Vers le kilomètre 40, c’était beau, j’étais bien, j’avais la pêche de ma prime jeunesse et les relais ne me fatiguaient même plus. Que faire? Rester là avec le groupe qui allait certainement éclater au début de la grosse bosse au kilomètre 60? Pas très inspirant. La seule autre option envisageable : partir et peut-être rouler seul sur 100 kilomètres dans les bosses gaspésiennes avec un sauvage vent de face. En gros, ou je restais où j’étais… ou je me payais une journée de chasse patate ultime. C’est en ayant une pensée pour les champions de cet exercice, les Jacky Durand et autre Jens Voigt, que j’ai choisi de faire la route seul. Au mieux j’étais prêt à ramasser tous ceux qui allaient exploser devant.
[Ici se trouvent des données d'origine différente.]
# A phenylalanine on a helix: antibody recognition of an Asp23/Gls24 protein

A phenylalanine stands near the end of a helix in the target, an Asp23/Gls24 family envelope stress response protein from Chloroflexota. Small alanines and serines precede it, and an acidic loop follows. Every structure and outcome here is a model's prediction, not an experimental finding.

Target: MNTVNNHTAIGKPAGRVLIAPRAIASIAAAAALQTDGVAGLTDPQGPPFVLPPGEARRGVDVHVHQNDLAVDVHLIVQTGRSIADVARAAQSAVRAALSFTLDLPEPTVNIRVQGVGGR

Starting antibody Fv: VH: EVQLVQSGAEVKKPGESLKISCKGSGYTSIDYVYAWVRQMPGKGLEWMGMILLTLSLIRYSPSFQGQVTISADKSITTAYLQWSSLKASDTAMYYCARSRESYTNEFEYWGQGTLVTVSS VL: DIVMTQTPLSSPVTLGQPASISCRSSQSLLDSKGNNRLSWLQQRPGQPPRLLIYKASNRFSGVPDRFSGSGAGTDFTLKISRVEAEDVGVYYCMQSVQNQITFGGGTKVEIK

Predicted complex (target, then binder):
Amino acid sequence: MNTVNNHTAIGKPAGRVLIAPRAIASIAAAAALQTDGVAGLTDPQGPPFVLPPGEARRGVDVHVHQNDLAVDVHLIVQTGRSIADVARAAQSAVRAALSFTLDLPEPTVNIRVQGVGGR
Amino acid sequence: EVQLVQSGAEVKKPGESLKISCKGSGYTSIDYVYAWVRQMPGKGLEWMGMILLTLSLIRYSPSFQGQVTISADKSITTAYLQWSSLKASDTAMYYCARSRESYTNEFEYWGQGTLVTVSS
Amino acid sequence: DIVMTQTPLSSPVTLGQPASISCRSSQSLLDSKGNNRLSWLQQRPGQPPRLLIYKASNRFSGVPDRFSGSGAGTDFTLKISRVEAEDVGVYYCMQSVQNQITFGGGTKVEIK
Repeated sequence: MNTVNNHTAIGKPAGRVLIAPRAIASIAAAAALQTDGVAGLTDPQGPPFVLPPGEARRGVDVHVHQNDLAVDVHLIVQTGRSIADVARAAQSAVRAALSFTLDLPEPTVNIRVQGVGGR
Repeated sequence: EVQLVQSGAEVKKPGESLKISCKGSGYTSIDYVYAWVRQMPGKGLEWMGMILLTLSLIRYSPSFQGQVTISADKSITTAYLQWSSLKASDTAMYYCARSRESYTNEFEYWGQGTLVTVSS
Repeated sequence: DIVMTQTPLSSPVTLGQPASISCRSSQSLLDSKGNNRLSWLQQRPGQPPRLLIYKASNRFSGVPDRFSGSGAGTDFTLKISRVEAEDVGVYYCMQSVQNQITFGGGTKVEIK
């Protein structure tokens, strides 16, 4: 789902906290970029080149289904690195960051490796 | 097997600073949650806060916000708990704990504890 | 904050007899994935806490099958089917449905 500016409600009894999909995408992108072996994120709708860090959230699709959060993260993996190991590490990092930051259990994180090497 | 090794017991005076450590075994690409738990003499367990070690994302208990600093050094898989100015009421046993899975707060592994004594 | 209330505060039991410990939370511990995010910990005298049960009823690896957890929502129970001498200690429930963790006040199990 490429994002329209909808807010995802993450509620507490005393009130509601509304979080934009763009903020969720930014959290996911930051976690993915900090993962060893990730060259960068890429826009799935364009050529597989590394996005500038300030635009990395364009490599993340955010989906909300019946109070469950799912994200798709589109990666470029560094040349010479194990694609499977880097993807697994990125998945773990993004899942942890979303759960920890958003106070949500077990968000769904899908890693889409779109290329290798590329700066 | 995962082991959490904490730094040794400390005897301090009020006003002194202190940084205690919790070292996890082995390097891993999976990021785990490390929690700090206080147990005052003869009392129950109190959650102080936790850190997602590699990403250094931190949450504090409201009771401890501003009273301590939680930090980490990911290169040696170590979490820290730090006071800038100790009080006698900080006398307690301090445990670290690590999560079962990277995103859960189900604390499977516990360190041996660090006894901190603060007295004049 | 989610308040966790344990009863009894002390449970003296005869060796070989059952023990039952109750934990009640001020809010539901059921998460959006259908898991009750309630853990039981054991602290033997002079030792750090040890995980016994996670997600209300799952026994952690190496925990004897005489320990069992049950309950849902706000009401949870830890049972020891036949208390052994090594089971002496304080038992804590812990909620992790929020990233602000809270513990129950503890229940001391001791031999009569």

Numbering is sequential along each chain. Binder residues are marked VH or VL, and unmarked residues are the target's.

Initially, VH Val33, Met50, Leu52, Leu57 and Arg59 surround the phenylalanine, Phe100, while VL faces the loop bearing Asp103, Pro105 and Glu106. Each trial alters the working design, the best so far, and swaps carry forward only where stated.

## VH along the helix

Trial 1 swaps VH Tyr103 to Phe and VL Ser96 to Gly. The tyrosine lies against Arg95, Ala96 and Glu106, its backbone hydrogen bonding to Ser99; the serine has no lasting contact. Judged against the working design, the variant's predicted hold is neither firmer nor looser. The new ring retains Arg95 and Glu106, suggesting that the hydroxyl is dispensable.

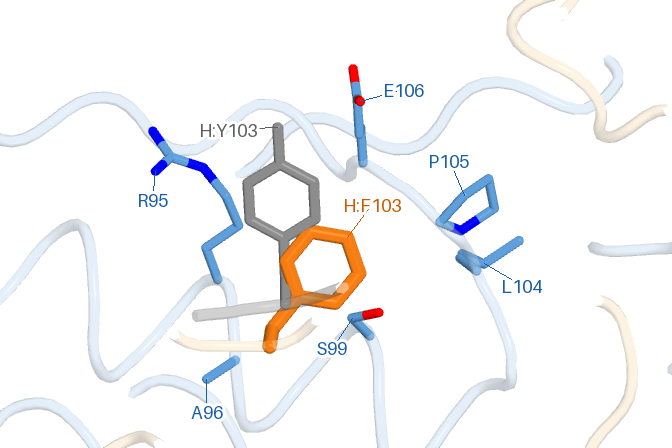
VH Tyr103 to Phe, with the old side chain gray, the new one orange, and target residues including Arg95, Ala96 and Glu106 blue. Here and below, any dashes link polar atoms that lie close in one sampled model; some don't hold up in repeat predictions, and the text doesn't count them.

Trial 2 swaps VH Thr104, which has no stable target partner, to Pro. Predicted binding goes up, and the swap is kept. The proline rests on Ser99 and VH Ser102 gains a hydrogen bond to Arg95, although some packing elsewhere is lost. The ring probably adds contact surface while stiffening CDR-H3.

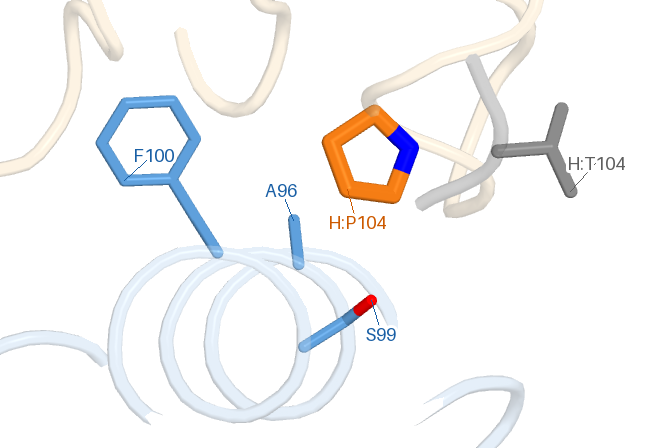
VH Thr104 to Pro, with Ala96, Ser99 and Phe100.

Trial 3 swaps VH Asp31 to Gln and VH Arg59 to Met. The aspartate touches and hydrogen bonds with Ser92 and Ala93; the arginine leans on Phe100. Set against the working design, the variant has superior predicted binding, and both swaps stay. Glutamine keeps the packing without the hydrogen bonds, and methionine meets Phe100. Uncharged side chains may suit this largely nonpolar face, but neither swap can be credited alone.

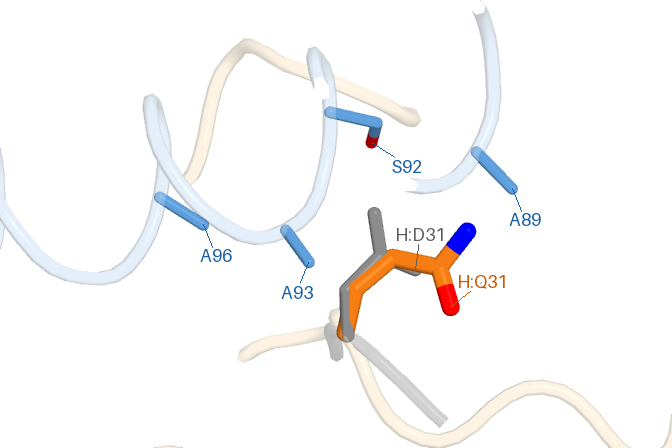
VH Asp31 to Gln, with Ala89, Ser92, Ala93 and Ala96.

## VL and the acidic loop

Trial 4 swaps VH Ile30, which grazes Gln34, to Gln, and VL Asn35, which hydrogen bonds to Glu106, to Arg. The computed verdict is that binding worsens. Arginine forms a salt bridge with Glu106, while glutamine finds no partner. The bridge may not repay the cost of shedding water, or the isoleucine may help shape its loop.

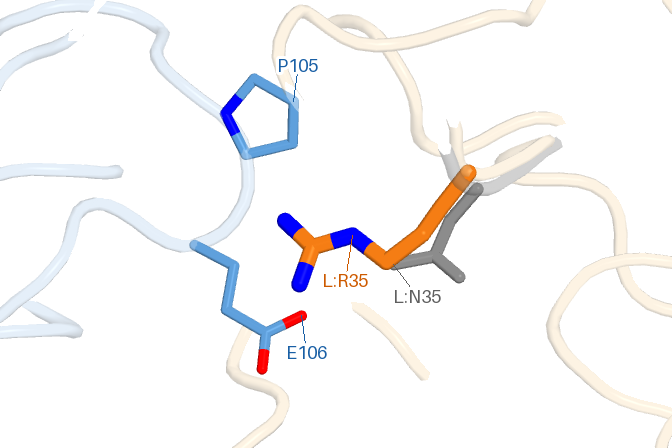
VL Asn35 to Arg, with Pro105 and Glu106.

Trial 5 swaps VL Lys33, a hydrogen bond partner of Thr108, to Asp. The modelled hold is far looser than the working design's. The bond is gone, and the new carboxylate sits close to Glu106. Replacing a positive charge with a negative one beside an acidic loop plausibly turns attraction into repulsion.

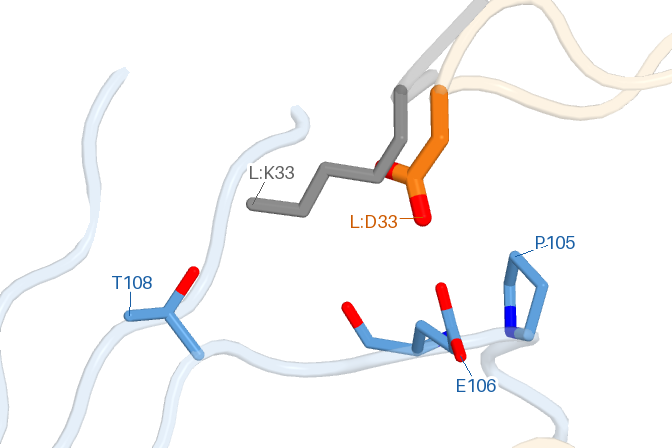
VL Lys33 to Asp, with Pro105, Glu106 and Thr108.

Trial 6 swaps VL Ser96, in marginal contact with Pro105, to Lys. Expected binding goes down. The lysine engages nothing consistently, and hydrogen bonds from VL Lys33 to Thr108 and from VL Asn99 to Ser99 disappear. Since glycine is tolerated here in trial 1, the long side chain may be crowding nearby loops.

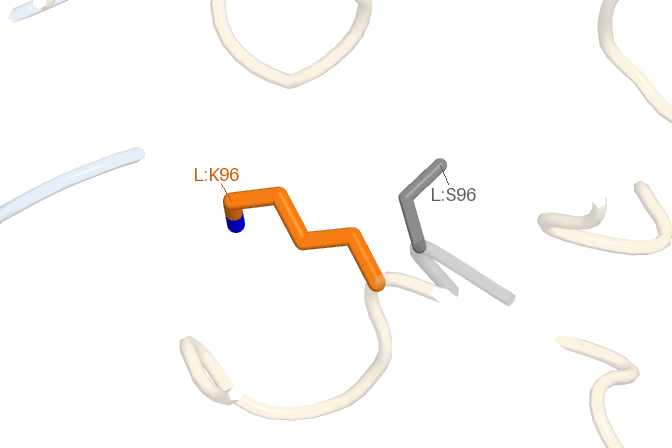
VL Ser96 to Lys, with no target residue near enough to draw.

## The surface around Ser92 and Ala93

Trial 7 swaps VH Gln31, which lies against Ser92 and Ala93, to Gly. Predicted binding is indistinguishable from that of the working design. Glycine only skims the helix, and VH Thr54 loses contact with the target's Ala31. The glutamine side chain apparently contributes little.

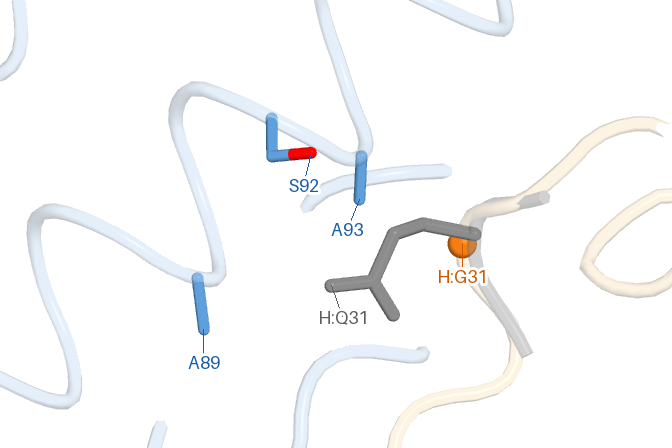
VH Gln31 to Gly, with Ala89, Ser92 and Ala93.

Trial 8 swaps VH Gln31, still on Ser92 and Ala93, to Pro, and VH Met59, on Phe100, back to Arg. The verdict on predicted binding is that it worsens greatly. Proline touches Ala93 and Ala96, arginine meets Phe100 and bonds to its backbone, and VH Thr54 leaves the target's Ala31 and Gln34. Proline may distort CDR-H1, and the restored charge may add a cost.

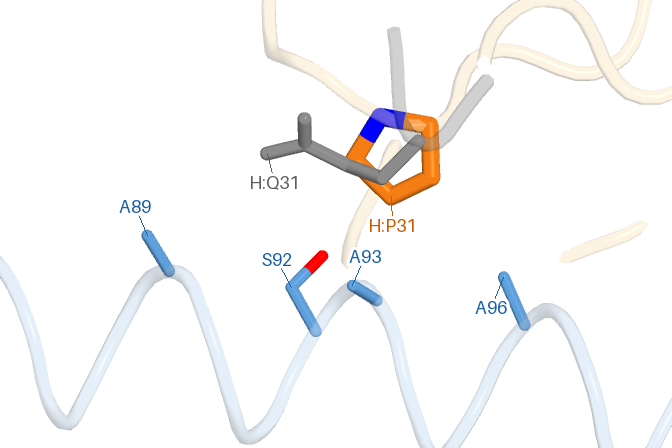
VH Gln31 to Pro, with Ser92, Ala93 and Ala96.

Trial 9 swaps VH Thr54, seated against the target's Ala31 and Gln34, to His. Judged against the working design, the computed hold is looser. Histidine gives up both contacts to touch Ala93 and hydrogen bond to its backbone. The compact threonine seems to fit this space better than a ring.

Finalement, je ne saurais dire pourquoi, mais m’en suis pas trop mal tiré. J’ai effectivement fait 100 bornes seul et j’ai effectivement rejoint et proprement déposé plusieurs naufragés éjectés du groupe de tête. À chaque pauvre âme croisée je rigolais intérieurement en me disant que leur explosion était certainement le fruit du travail méthodique de destruction effectué par Simon, Mathieu et François qui devaient être en train de tout démolir devant. Dans leur œuvre de démolition ils ne devaient pas être seuls, mais penser qu’ils faisaient la course en tête me faisait du bien. Chantale aussi devait être devant, en tout cas je ne l’avais pas croisée depuis le départ.


J’ai terminé loin. Très loin. Mais je retiens que mes sensations –une fois le choc initial digéré- ont été bonnes toutes la journée. J’ai même pu attaquer toutes les bosses et faire le forcing dans les descentes, une première pour moi cette année. 
Mes champions de copains/copines ont eu de très bons résultats : Simon fait deuxième au photo finish, François et Mathieu terminent presqu’ensemble pas très loin derrière vers la 12e position. Chantale doit être dans le top 20 toute catégorie confondue avec un podium dans sa catégorie. 

Même chose pour Mélanie qui fait elle aussi un podium dans sa catégorie. Gabrielle, dont c’était la deuxième cyclo, a souffert les affres d’une chute et c’est meurtrie dans son corps qu’elle a vaillamment terminé l’épreuve seule.  

Tout le monde a repris la route vers Montréal dès le lendemain matin après une nuit au Sea-Shack redevenu calme. Pour Brigitte et moi les vacances se poursuivent encore un peu. Direction les Cantons de l’est où de nouvelles aventures nous attendent certainement.